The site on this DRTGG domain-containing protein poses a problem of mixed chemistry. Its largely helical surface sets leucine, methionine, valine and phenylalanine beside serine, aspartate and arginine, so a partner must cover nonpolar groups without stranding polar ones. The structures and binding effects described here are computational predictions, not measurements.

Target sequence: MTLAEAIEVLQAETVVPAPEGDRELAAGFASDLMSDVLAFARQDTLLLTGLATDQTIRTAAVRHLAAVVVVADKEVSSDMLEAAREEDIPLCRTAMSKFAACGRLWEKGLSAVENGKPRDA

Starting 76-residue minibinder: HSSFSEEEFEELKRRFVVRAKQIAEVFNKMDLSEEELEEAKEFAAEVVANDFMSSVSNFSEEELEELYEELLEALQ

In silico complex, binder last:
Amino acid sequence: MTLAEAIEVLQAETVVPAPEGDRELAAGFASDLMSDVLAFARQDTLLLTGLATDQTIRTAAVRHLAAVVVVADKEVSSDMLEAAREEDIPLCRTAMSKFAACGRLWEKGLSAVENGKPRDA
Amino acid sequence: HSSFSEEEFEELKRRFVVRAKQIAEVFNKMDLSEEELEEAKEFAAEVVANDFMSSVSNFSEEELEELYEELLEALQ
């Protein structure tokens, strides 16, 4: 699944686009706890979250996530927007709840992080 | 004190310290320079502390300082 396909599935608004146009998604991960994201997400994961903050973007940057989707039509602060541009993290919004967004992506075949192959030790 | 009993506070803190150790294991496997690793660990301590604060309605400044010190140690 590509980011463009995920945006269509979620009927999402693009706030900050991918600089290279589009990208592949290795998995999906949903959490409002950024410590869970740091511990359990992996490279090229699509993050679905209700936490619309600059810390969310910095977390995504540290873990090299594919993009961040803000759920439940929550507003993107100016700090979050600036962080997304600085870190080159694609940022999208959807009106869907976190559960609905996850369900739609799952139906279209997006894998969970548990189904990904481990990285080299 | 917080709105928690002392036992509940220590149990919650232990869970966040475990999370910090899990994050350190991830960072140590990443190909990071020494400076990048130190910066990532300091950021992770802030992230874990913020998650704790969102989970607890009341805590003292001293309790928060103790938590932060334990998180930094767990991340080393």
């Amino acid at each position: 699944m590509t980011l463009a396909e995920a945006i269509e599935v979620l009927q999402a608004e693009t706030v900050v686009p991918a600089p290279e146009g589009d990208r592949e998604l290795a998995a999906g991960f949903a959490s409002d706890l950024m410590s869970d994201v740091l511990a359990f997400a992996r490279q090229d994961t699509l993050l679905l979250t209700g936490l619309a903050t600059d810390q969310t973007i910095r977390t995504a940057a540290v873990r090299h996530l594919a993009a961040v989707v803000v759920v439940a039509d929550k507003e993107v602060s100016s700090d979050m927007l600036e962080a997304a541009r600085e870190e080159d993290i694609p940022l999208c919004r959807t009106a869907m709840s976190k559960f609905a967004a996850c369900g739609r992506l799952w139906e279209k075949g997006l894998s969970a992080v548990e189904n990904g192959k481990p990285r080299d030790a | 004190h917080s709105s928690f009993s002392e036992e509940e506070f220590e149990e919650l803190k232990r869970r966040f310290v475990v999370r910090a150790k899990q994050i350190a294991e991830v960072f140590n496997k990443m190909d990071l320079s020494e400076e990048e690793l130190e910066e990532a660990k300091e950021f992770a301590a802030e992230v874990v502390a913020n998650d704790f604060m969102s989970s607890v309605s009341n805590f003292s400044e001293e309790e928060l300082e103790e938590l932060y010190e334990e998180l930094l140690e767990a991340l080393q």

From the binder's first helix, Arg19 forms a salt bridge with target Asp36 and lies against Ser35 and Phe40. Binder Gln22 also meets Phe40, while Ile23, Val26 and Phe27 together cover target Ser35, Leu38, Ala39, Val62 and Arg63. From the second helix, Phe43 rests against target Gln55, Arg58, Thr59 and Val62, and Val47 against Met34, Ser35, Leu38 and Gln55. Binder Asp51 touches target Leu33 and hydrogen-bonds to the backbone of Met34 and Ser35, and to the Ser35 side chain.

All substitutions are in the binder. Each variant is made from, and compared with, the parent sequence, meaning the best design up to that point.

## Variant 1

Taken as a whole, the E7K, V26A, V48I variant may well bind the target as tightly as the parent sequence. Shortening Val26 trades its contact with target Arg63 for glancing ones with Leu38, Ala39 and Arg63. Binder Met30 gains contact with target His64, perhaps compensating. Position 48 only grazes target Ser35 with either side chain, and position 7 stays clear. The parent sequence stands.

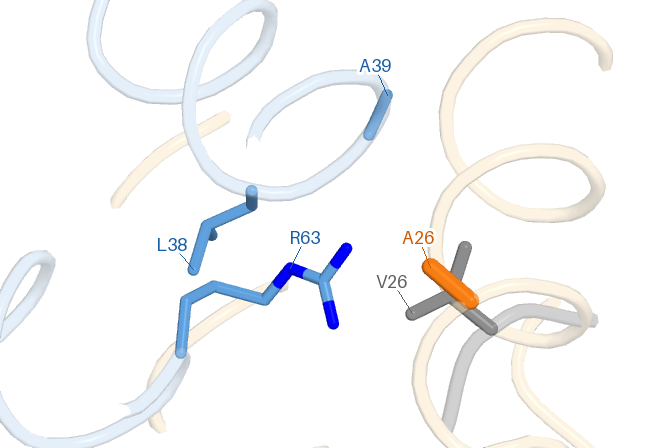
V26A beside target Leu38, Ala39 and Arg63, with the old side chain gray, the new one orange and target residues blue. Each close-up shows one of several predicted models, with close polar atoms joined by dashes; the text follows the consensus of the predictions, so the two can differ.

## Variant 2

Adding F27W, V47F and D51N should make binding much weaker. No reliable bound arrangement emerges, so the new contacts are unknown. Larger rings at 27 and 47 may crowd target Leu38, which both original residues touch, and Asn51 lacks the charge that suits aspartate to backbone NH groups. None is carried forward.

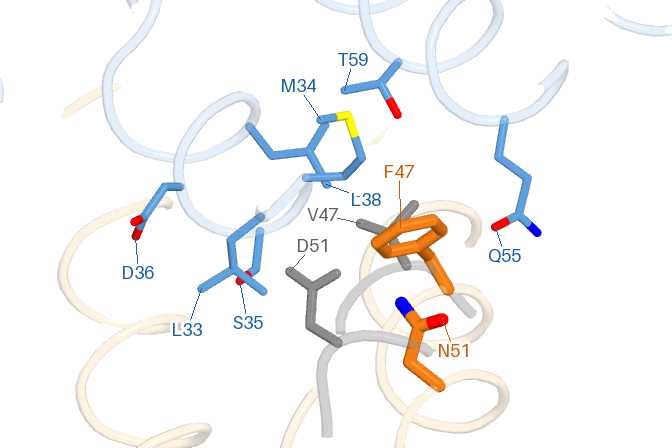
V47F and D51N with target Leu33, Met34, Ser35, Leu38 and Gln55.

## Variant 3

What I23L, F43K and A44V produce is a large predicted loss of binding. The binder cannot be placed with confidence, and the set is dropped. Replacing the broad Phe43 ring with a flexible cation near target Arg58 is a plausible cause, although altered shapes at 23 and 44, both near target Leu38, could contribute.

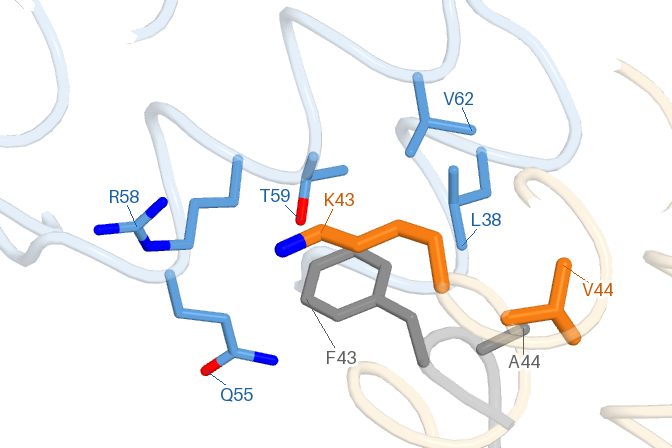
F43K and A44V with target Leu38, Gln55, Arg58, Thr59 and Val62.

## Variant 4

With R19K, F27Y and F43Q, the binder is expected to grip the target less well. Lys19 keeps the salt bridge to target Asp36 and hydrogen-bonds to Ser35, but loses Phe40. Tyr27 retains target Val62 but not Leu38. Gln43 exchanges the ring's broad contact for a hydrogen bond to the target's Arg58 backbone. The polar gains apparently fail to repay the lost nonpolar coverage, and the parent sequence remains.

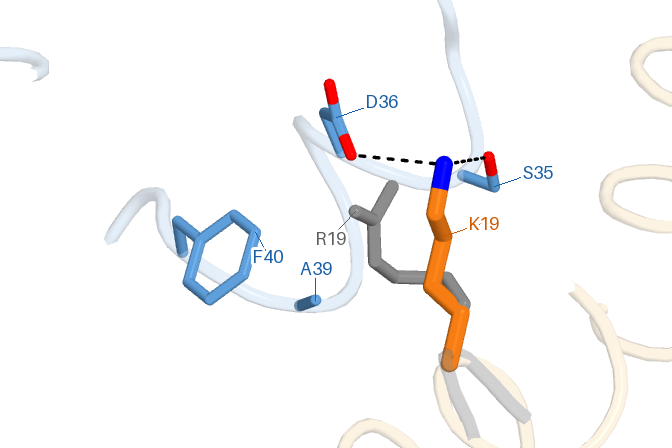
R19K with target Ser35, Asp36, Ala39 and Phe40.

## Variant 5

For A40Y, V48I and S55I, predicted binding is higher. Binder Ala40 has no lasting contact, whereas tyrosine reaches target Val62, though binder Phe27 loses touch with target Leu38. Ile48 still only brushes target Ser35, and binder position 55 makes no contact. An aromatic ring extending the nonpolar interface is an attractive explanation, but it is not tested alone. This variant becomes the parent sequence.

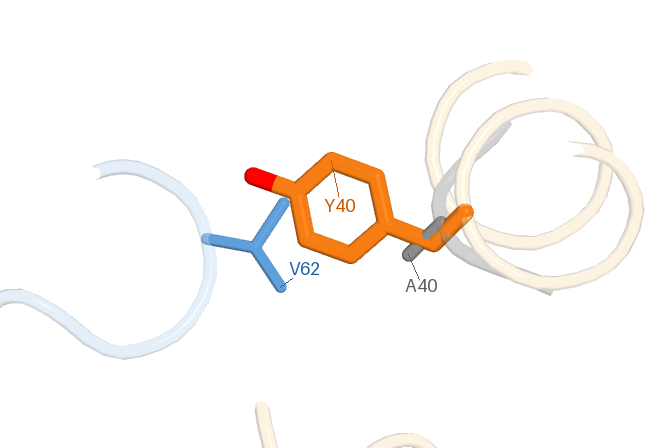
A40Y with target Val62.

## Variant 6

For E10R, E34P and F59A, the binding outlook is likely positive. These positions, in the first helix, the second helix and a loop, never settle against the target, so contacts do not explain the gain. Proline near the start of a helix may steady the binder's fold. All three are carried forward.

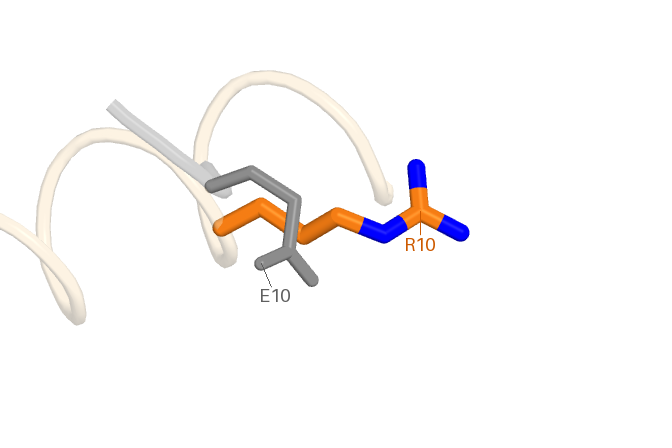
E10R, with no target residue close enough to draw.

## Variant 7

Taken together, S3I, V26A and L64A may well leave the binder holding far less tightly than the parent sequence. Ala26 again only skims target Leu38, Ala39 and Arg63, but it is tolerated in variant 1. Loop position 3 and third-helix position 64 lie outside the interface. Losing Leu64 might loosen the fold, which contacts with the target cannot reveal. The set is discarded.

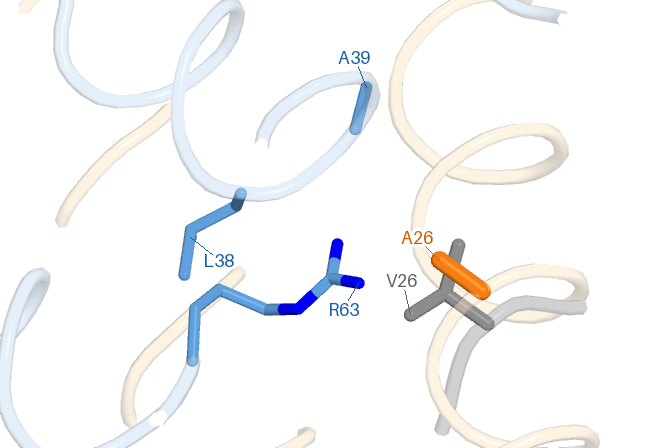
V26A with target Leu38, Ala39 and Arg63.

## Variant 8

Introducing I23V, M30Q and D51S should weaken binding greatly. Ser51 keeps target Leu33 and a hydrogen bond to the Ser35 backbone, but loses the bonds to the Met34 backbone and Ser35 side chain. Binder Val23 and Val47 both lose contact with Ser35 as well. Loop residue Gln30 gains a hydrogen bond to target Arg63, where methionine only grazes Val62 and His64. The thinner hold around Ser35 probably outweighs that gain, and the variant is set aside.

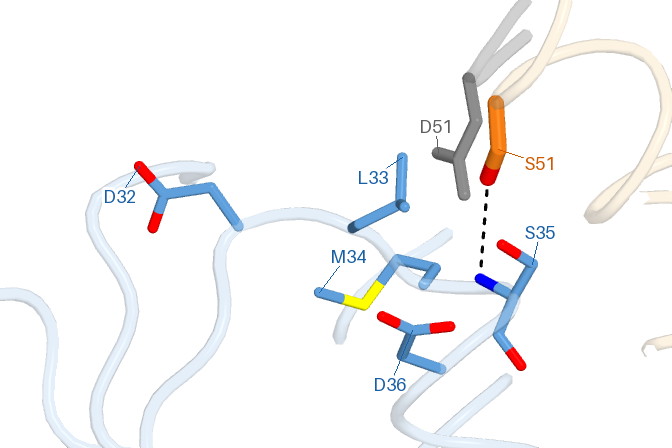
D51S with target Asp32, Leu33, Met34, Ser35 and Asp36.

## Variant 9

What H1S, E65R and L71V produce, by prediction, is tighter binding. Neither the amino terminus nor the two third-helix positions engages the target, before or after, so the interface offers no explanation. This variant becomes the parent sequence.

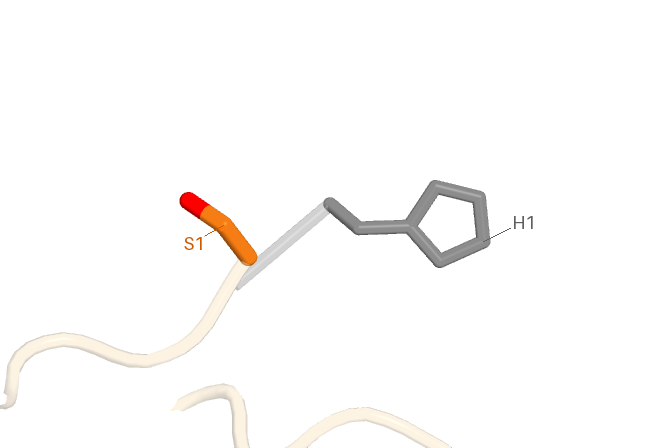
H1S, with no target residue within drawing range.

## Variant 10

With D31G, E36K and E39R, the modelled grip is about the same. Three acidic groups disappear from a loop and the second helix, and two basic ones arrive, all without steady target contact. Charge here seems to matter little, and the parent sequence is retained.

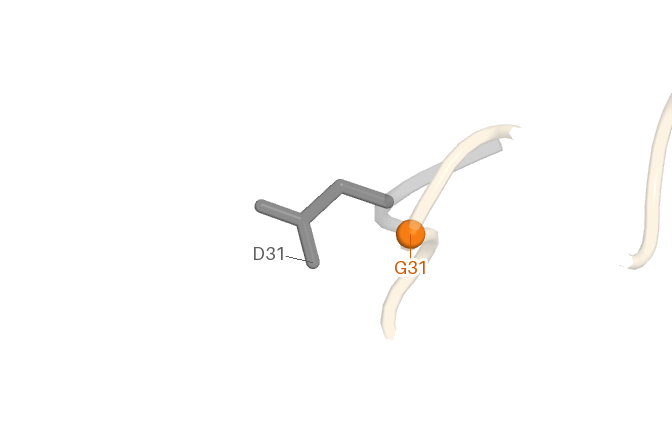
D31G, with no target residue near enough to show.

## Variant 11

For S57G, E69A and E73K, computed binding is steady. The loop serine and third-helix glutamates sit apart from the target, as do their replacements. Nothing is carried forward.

____

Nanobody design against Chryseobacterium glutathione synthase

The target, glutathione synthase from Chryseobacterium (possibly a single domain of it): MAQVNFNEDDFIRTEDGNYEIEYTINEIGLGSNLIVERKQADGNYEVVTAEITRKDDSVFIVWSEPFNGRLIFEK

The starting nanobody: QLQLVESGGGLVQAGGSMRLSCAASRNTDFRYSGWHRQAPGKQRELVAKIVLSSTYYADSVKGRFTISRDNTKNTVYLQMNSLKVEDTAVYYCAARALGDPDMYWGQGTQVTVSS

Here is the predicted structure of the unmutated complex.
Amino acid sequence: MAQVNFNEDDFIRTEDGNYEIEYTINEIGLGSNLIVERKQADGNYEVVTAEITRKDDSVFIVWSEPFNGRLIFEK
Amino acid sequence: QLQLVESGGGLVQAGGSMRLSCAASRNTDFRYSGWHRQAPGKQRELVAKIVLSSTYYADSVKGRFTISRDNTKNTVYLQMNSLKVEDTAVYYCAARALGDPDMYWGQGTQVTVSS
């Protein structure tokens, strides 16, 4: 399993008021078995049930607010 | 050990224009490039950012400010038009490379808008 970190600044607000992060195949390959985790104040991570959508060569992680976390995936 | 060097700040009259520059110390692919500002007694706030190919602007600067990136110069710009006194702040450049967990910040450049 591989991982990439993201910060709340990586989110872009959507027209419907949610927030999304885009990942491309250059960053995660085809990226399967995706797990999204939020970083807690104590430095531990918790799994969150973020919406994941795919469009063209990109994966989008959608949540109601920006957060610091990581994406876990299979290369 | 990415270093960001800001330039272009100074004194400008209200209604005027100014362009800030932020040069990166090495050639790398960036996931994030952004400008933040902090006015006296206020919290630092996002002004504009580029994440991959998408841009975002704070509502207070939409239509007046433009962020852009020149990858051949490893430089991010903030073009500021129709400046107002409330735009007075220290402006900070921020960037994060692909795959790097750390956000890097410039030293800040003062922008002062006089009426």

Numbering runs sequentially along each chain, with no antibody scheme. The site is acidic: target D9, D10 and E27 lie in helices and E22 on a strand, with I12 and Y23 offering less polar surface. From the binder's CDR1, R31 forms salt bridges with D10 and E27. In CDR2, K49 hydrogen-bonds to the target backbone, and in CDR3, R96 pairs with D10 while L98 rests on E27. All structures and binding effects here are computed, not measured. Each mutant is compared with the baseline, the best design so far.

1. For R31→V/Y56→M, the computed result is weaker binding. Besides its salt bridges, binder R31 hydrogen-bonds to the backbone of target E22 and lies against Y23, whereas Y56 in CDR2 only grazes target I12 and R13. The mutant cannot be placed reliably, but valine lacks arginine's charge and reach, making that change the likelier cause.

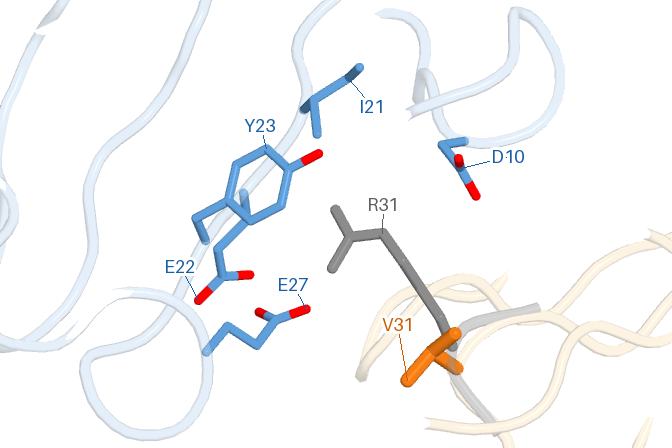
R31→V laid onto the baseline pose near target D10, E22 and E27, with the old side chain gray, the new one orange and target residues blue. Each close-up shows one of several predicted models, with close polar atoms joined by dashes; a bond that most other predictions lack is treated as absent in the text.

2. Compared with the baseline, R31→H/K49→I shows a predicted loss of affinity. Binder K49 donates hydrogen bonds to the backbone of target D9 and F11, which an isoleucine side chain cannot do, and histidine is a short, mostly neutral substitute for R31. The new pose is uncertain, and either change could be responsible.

____

Exercise requirements: Lines that contain the string "while" should be copied from the material above.

Result below:
From the binder's first helix, Arg19 forms a salt bridge with target Asp36 and lies against Ser35 and Phe40. Binder Gln22 also meets Phe40, while Ile23, Val26 and Phe27 together cover target Ser35, Leu38, Ala39, Val62 and Arg63. From the second helix, Phe43 rests against target Gln55, Arg58, Thr59 and Val62, and Val47 against Met34, Ser35, Leu38 and Gln55. Binder Asp51 touches target Leu33 and hydrogen-bonds to the backbone of Met34 and Ser35, and to the Ser35 side chain.
Numbering runs sequentially along each chain, with no antibody scheme. The site is acidic: target D9, D10 and E27 lie in helices and E22 on a strand, with I12 and Y23 offering less polar surface. From the binder's CDR1, R31 forms salt bridges with D10 and E27. In CDR2, K49 hydrogen-bonds to the target backbone, and in CDR3, R96 pairs with D10 while L98 rests on E27. All structures and binding effects here are computed, not measured. Each mutant is compared with the baseline, the best design so far.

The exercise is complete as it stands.